E) Reporting and analytics

  1. Sample reporting: spend, compliance, adoption, savings signals
  2. Scheduled exports, APIs, or integrations into BI tools
  3. Cost allocation support and required data fields

F) Implementation and change management

  1. Implementation plan, timeline, dependencies, and staffing
  2. Supported integrations (SSO, expense, HRIS, ERP)
  3. Training plan for admins and travelers
  4. Pilot and rollout options

G) Security and compliance

  1. Security documentation and controls, including access controls and encryption
  2. Data retention policy and incident response approach
  3. Support for SSO, MFA, and role-based access

Pricing models and how to force apples-to-apples comparisons

Pricing is where proposals become hard to compare. Your RFP should include a standard pricing template and a usage scenario that vendors must price against.

Common structures include subscription fees, per-transaction fees, change fees, support tiers, and implementation costs. Some vendors bundle services, others itemize heavily. A template prevents hidden costs.

Pricing template (require vendors to fill this out)

Add this table to your RFP and require each vendor to complete every row. Pair it with a monthly usage scenario so proposals are comparable.

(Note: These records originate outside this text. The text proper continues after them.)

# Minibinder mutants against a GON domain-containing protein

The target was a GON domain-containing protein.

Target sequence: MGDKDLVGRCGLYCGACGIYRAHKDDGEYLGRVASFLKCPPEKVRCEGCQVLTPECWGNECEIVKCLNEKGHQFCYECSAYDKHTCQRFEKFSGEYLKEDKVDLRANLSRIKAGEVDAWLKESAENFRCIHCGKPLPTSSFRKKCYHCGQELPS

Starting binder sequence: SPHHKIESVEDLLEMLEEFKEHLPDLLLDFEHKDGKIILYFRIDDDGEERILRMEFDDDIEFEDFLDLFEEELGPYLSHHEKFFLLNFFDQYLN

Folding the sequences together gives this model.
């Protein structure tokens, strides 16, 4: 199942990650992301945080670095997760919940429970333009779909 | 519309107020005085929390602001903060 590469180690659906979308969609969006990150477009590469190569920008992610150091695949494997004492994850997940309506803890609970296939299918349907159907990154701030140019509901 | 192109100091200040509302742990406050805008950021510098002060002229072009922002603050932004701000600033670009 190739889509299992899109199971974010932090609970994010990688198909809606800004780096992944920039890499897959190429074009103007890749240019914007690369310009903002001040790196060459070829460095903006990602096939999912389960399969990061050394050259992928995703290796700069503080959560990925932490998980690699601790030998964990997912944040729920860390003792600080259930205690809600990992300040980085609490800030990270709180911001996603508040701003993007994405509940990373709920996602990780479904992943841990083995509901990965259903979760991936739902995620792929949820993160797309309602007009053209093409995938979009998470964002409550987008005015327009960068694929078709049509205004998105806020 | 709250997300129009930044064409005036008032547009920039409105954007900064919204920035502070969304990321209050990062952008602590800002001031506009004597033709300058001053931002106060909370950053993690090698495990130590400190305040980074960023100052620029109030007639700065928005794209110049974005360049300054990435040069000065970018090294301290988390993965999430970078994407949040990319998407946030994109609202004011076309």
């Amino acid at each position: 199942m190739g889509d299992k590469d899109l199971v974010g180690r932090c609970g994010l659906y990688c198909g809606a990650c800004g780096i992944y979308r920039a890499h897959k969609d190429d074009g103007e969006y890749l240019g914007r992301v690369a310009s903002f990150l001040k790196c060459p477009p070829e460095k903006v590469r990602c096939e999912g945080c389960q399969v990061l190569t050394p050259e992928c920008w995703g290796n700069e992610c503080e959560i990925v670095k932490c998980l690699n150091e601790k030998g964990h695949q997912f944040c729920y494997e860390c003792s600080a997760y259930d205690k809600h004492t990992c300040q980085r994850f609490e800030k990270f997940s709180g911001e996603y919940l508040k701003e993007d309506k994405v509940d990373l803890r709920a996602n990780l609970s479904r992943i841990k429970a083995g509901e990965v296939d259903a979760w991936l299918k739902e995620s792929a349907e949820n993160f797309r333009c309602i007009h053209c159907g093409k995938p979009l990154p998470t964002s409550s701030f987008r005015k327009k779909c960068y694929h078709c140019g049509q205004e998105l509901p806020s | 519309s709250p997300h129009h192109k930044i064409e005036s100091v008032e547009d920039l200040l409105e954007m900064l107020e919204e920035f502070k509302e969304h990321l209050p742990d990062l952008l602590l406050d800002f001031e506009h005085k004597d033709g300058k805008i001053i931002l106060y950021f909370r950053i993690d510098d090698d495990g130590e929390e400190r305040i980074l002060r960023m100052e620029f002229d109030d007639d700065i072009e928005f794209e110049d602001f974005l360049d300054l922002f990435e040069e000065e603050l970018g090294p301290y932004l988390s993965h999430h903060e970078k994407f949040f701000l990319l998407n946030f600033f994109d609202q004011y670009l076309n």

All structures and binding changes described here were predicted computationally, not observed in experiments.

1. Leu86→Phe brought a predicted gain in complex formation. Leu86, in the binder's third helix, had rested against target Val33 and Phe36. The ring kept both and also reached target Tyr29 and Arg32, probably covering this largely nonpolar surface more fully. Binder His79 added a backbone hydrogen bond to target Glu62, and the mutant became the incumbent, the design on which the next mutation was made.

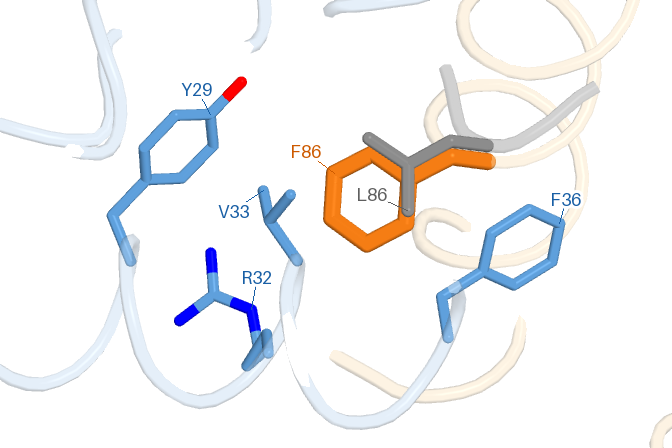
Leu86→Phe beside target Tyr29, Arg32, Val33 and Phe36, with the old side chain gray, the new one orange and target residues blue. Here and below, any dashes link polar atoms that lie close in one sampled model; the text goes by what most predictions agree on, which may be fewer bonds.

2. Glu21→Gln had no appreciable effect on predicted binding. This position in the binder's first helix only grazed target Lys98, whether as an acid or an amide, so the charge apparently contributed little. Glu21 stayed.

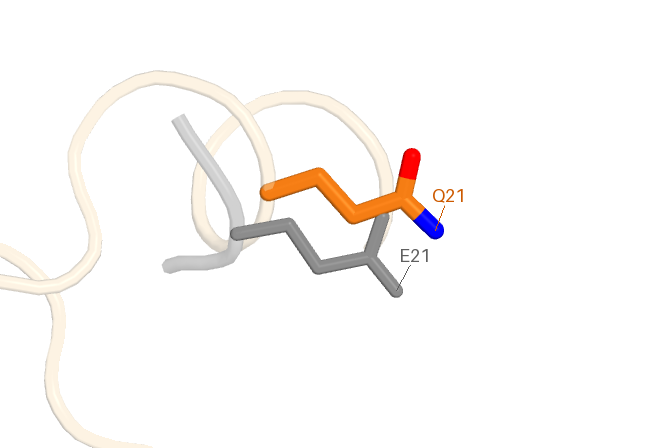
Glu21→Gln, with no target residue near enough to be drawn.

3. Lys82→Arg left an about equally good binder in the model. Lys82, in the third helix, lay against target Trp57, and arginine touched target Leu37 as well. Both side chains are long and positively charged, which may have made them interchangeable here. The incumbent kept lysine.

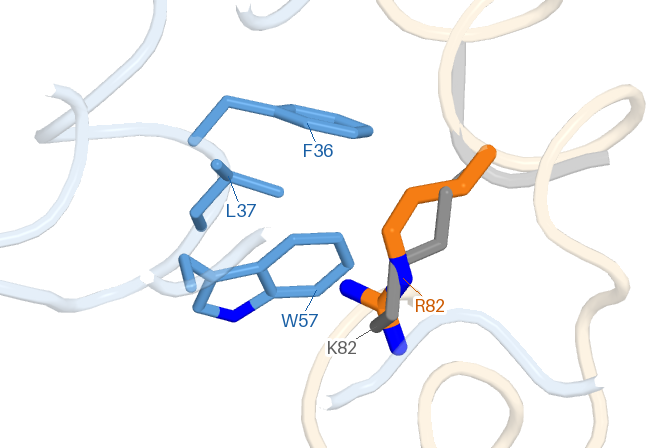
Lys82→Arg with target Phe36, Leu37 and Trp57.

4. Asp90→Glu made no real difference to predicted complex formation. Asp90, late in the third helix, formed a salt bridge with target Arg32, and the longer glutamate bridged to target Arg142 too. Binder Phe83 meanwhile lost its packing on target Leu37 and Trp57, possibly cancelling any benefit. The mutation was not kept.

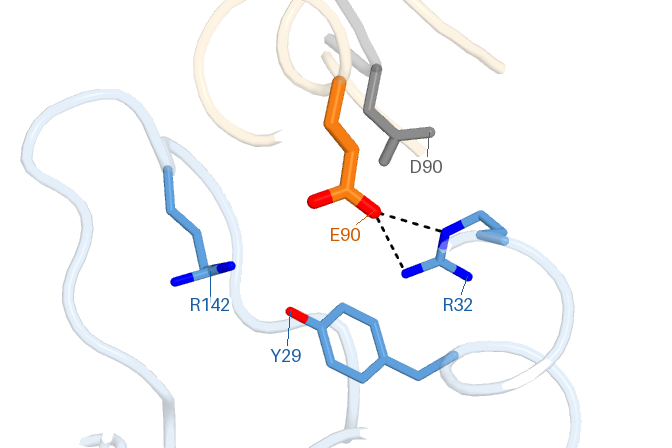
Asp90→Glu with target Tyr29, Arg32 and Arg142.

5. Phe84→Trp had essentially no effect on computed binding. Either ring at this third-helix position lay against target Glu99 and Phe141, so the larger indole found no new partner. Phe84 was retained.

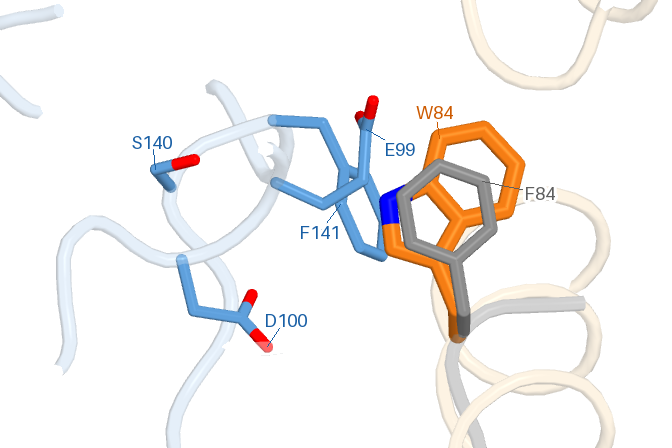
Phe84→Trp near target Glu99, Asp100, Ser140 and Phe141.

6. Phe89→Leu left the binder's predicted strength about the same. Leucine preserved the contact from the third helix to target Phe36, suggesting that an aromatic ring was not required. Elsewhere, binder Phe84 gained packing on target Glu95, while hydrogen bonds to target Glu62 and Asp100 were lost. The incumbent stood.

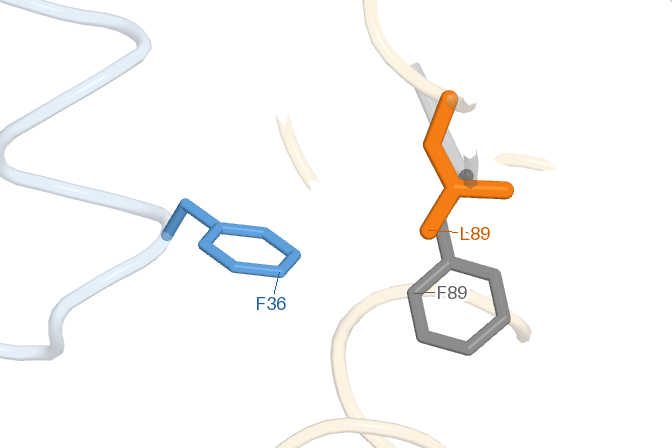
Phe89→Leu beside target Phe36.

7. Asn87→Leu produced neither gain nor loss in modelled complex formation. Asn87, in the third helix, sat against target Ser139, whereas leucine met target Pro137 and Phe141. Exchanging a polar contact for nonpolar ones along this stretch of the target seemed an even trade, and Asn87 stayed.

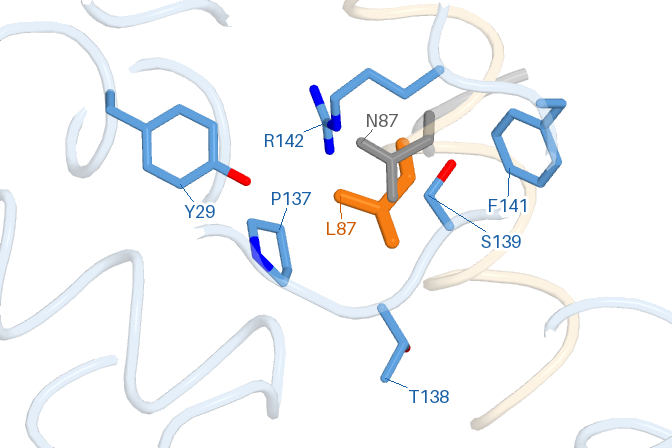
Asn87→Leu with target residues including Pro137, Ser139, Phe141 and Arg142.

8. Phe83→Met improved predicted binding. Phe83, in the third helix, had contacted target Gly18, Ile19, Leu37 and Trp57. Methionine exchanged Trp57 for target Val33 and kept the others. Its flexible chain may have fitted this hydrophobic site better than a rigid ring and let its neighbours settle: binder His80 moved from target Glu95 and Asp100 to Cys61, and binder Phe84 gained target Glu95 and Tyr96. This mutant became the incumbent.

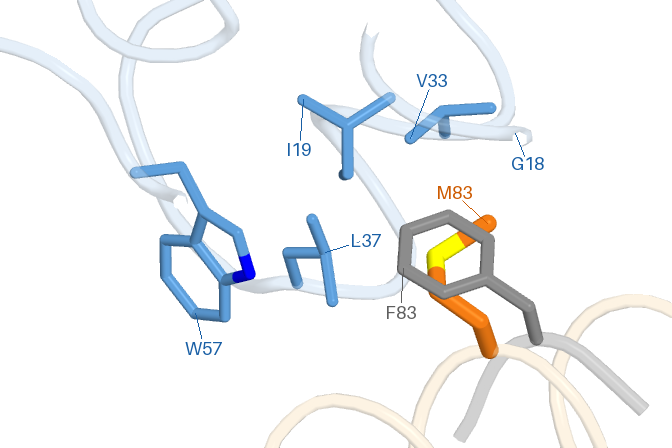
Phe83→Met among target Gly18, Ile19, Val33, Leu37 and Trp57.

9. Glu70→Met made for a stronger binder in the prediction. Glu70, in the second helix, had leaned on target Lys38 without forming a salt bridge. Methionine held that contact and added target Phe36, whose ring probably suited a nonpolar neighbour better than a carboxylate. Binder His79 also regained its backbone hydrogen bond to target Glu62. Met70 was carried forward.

Line item Unit Vendor response Notes
Platform subscription Per month Include base tier details
Hotel booking fee Per booking Clarify included vs add-on
Air booking fee Per booking Include ticketing assumptions
Car booking fee Per booking If applicable
Change or exchange fee Per event Define what counts as an event
After-hours support Included or per event State SLAs and escalation
Implementation One-time Include timeline and staffing
Reporting and analytics Included or add-on Include export formats
Duty of care Included or add-on Include traveler visibility features

Implementation requirements that actually matter

A strong RFP includes implementation expectations, not just features.

Ask vendors to provide:

  • A project plan with milestones and client responsibilities
  • Named roles (implementation lead, support lead, program owner)
  • A testing plan for policy, approvals, billing, and reporting
  • Training materials and rollout approach (pilot vs phased vs big bang)
  • Post-launch check-ins and adoption reporting

A simple requirement that helps: vendors must provide a draft project plan within five business days of selection, and weekly status until go-live.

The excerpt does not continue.